There was good reason for the happy talk and shouts to days gone by. The nation is still emerging from the coronavirus pandemic, and marketers are loath to rain on their hopes of seeing people in person as the current wave shows signs of fading. “It has been a difficult couple of years, no doubt, for everyone,” says Lisa Materazzo, group vice president of marketing for Toyota Motor North America’s Toyota Division. Audiences,. she believes, crave an “optimistic tone” and not snark or sardonic humor. “I think we can all use a good laugh,” she says. Last year, Pepsi, Coca-Cola and Anheuser-Busch InBev sidelined ads for their flagship products. “Obviously it was a very serious tone during the Super Bowl” in the recent past, “and rightfully so. It was a serious time,” says Andy Goeler, vice president of marketing for Bud Light.” Now consumers want to have a good time.”

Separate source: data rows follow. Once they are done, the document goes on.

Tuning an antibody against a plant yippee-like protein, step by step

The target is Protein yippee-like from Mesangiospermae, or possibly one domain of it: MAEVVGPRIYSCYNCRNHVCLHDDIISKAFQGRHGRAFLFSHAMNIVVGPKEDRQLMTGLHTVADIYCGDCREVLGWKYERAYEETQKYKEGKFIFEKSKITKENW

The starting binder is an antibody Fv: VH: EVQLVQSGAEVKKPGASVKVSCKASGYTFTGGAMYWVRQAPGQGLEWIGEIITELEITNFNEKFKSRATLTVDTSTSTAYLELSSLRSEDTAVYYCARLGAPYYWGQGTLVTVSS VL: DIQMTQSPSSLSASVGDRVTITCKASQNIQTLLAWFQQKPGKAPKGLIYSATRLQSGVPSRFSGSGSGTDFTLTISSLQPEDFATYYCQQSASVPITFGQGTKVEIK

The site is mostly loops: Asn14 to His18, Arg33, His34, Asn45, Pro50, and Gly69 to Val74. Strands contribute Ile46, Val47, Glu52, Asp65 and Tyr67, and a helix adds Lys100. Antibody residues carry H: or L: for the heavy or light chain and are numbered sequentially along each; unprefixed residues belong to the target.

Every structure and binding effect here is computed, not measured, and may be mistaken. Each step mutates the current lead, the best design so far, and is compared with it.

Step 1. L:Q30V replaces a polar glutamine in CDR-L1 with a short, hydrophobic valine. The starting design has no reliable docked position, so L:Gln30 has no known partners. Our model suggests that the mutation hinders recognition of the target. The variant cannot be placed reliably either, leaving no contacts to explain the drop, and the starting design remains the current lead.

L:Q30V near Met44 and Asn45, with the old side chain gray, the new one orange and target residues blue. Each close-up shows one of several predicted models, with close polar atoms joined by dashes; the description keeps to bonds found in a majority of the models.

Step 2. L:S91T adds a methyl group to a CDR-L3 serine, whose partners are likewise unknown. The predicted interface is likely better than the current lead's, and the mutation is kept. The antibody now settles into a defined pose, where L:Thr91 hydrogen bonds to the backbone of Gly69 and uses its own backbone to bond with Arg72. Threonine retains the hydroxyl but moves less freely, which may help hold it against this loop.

Celebrities, always present in Super Bowl commercials, seemed even more so this year, with Dolly Parton joining Miley Cyrus for T-Mobile and Seth Rogen and Paul Rudd holding forth for Lay’s potato chips. Scarlett Johansson and Colin Jost, married in real life, teamed up to help Amazon’s Alexa, and Trevor Noah, Gwyneth Paltrow and Jennifer Coolidge noshed their way through vegan-chocolate replicas of candles and lipstick for Uber Eats. In one of the most surprising turns of the night, Jamie Lynn Sigler and Robert Iler reprised their roles as Meadow and A.J. Soprano for an electric-vehicle commercial from Chevrolet. Nissan relied on a massive group that included Eugene Levy, Catherine O’Hara, Brie Larson, Danai Gurira and Dave Bautista.
Even Super Bowl mainstays charted new courses. Anheuser-Busch InBev turned over much of its four minutes of advertising to new Bud Light seltzers and low-carb beers. signs of healthier eating habits that many younger consumers are pursuing.
At least one commercial stood apart from the pack. An off-putting 60-second spot from cryptocurrency exchange Coinbase had none of the flash or sizzle of the typical Super Bowl ad. Instead, the company let a QR code float around on a dark screen—an obvious attempt to get viewers to leave the Big Game and check the company out on a second screen. The idea, says Kate Rouch, the company’s chief marketing officer, was to emphasize “access for everyone, not old models of winner takes all, stoking fear or ‘FOMO’. We believe the best way to learn about crypto is to actually try it.”
While the low-fi aspects of the commercial may turn some people off, one ad executive thought the spot might be one of the night’s most effective. “It was incredibly polarizing, but I thought it was audacious,” says Keith Cartwright, chief creative officer and founder of Cartwright, an agency owned by WPP. “It achieved everything they needed to achieve, It was definitely a yin to all the yang, with all the nostalgia and the high-priced celebrities and really expensive budgets. It did something that was the complete opposite of that, and I bet they get more attention than many other brands for that reason.”